# Goal of the exercise
Your task is to transcribe the entries below exactly, from their first line down to the line containing "Here is the", and to stop there.

[Data extracted from a collection]
■ ■ ■ ■ ■ ■ ■
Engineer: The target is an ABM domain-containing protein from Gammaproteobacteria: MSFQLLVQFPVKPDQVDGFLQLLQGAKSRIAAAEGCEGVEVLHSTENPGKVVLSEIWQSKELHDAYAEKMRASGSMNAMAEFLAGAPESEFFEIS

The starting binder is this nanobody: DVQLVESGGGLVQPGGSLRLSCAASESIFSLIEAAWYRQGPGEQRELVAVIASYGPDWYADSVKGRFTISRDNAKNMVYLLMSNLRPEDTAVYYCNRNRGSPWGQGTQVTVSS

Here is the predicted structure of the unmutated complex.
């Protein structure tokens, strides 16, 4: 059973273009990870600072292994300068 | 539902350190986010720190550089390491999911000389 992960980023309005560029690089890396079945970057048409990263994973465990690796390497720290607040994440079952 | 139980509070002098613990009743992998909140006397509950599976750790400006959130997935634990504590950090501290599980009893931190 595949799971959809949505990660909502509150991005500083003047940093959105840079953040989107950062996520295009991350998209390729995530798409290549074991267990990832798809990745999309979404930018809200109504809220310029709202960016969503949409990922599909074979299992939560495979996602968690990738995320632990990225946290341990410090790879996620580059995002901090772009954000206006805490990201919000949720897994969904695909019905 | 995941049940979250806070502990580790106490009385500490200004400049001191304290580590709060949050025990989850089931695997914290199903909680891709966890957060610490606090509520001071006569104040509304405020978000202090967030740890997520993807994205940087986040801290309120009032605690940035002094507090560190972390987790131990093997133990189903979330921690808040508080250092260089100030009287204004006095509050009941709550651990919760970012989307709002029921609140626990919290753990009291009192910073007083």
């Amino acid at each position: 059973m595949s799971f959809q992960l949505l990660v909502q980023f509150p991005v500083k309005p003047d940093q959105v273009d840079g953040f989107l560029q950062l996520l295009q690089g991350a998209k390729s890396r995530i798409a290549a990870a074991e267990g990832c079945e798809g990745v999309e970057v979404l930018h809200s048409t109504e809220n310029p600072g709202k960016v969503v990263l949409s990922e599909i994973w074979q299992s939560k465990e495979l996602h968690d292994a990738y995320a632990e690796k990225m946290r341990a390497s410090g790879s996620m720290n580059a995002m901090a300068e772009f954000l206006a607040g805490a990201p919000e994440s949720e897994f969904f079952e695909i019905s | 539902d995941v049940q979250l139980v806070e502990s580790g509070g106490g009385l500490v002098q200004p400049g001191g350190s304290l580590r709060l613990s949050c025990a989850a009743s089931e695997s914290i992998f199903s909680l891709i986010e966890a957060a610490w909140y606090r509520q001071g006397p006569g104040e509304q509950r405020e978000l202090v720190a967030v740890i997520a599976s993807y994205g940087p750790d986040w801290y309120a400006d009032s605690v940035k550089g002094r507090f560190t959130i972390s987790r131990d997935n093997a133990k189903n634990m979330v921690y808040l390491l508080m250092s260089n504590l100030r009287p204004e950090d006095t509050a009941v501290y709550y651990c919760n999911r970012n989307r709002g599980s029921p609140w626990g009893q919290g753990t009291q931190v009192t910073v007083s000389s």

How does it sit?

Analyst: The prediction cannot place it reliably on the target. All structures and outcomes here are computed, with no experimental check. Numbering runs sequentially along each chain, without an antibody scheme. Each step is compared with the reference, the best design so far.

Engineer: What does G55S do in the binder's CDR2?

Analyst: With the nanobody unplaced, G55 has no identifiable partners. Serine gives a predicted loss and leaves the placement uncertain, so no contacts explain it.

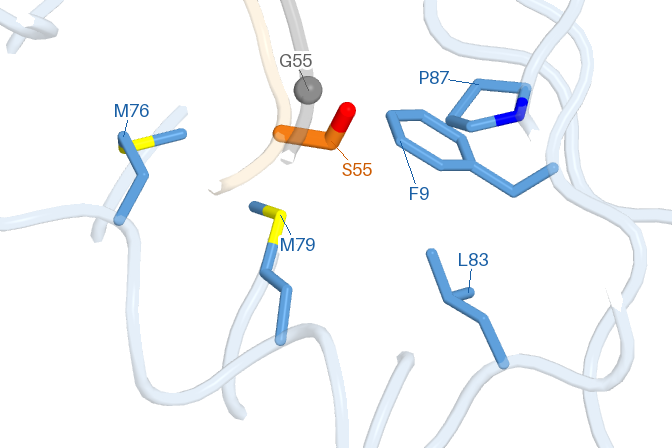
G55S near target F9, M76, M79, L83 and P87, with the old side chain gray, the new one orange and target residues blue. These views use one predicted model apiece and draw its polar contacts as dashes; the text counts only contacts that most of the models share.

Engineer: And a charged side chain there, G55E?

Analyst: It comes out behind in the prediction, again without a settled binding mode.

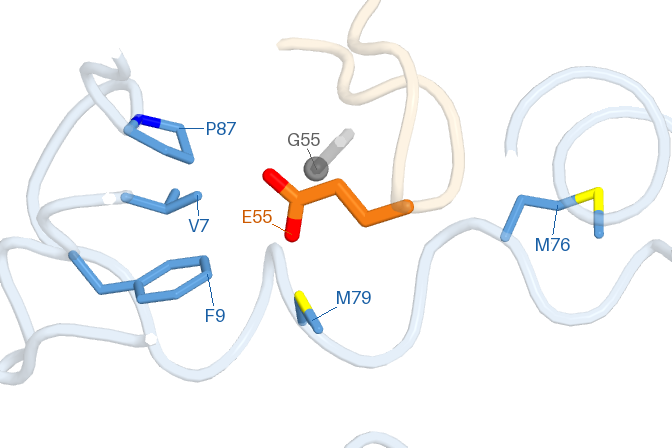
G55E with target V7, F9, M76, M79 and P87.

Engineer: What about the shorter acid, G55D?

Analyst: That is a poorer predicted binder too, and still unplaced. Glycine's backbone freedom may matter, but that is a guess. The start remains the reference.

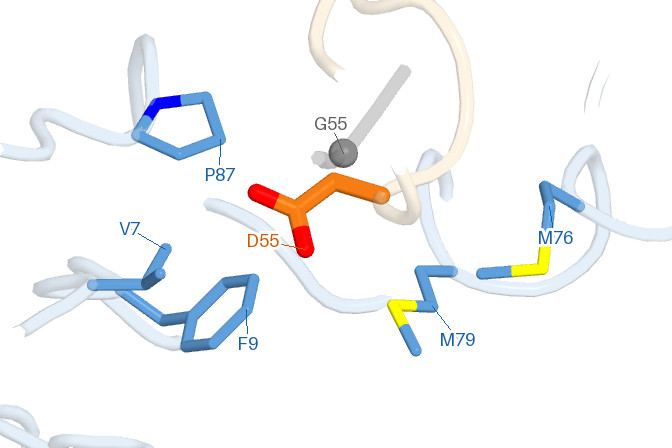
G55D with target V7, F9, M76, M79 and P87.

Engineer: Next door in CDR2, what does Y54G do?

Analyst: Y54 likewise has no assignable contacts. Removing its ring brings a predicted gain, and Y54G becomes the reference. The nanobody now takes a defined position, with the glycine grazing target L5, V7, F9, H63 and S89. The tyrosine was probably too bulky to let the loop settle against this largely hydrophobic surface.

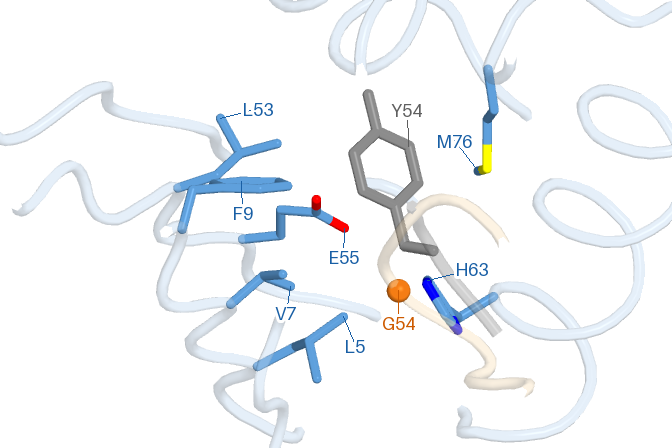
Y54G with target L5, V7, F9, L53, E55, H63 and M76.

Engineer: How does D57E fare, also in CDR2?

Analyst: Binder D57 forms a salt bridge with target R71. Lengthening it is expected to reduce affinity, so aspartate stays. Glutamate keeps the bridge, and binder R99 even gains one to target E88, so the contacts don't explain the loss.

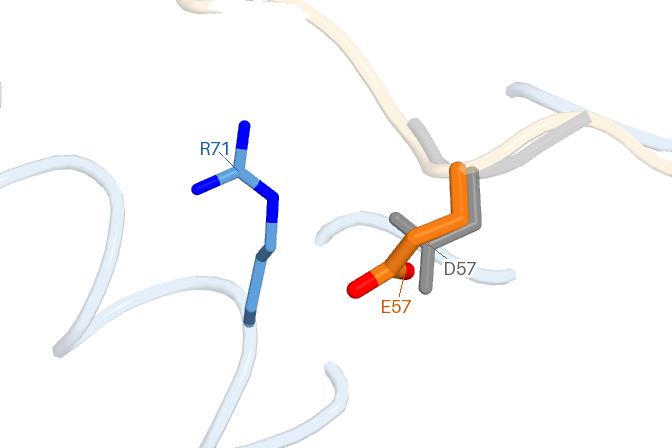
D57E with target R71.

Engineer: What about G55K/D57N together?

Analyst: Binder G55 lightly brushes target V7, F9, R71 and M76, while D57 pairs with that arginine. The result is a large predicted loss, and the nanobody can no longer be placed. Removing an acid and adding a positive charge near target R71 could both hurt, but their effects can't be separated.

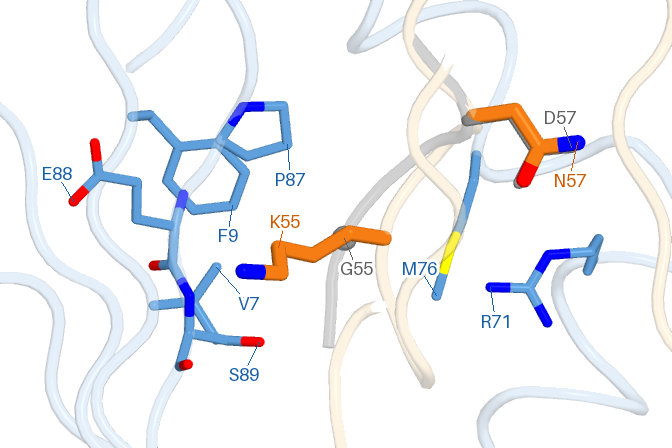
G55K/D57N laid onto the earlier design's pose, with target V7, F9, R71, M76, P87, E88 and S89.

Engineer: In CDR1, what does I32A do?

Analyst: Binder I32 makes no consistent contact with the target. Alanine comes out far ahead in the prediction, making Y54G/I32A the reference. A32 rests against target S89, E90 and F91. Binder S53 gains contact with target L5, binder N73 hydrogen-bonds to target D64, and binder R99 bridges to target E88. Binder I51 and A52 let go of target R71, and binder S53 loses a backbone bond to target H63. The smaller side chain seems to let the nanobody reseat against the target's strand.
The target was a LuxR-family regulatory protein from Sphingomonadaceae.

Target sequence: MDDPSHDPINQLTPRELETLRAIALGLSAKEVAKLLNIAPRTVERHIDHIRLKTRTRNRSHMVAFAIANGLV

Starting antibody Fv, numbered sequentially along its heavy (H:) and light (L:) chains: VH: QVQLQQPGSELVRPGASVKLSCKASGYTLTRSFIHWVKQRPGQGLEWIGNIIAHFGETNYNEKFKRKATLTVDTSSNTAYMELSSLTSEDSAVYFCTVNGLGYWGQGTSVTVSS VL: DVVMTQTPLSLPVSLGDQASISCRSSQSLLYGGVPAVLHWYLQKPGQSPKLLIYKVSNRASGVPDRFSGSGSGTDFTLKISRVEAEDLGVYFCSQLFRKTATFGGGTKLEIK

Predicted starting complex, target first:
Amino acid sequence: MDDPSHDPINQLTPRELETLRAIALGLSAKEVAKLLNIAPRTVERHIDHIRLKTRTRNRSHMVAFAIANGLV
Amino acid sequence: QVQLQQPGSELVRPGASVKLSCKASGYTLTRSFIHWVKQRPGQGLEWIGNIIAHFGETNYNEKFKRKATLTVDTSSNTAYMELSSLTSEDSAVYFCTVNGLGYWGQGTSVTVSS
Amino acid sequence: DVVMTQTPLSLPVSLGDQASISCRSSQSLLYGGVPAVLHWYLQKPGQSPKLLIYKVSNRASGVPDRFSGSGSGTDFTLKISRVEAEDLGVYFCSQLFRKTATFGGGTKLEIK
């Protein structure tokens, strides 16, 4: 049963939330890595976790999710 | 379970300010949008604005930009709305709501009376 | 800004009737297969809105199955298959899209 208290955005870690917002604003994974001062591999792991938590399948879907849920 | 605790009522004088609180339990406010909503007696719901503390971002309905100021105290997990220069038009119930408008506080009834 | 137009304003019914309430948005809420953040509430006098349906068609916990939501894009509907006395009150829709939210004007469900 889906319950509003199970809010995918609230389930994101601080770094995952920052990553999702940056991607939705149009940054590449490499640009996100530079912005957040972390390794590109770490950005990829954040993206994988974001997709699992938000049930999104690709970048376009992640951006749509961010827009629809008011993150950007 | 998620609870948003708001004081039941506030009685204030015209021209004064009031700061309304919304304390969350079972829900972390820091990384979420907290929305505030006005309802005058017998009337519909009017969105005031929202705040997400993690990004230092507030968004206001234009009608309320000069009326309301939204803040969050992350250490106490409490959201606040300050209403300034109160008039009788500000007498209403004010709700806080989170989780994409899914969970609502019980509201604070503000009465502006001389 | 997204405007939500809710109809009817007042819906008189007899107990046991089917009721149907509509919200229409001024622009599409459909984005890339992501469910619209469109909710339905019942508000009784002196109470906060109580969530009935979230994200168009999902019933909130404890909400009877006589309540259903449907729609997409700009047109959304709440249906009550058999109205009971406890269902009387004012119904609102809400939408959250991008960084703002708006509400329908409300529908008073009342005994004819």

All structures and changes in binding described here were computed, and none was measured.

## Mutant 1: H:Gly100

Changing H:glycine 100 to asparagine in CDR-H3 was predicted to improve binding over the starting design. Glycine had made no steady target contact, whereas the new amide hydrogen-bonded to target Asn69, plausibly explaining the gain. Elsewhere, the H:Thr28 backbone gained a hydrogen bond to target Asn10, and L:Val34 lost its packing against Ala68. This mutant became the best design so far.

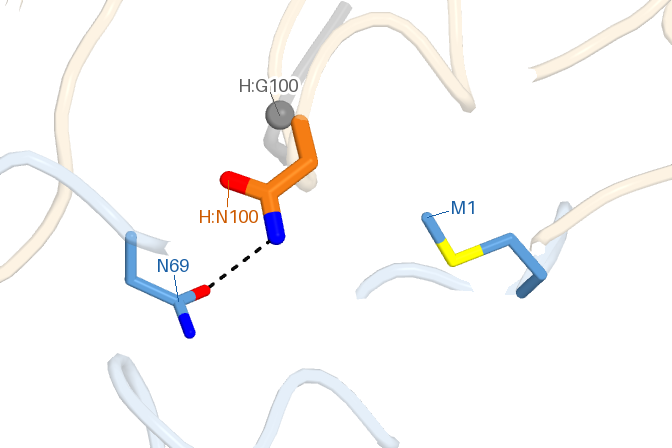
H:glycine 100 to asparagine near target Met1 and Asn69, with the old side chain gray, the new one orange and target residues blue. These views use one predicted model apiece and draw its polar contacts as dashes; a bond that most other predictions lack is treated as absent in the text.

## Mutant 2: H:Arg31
■ ■ ■ ■ ■ ■ ■
# Output below
Engineer: The target is an ABM domain-containing protein from Gammaproteobacteria: MSFQLLVQFPVKPDQVDGFLQLLQGAKSRIAAAEGCEGVEVLHSTENPGKVVLSEIWQSKELHDAYAEKMRASGSMNAMAEFLAGAPESEFFEIS

The starting binder is this nanobody: DVQLVESGGGLVQPGGSLRLSCAASESIFSLIEAAWYRQGPGEQRELVAVIASYGPDWYADSVKGRFTISRDNAKNMVYLLMSNLRPEDTAVYYCNRNRGSPWGQGTQVTVSS

Here is the predicted structure of the unmutated complex.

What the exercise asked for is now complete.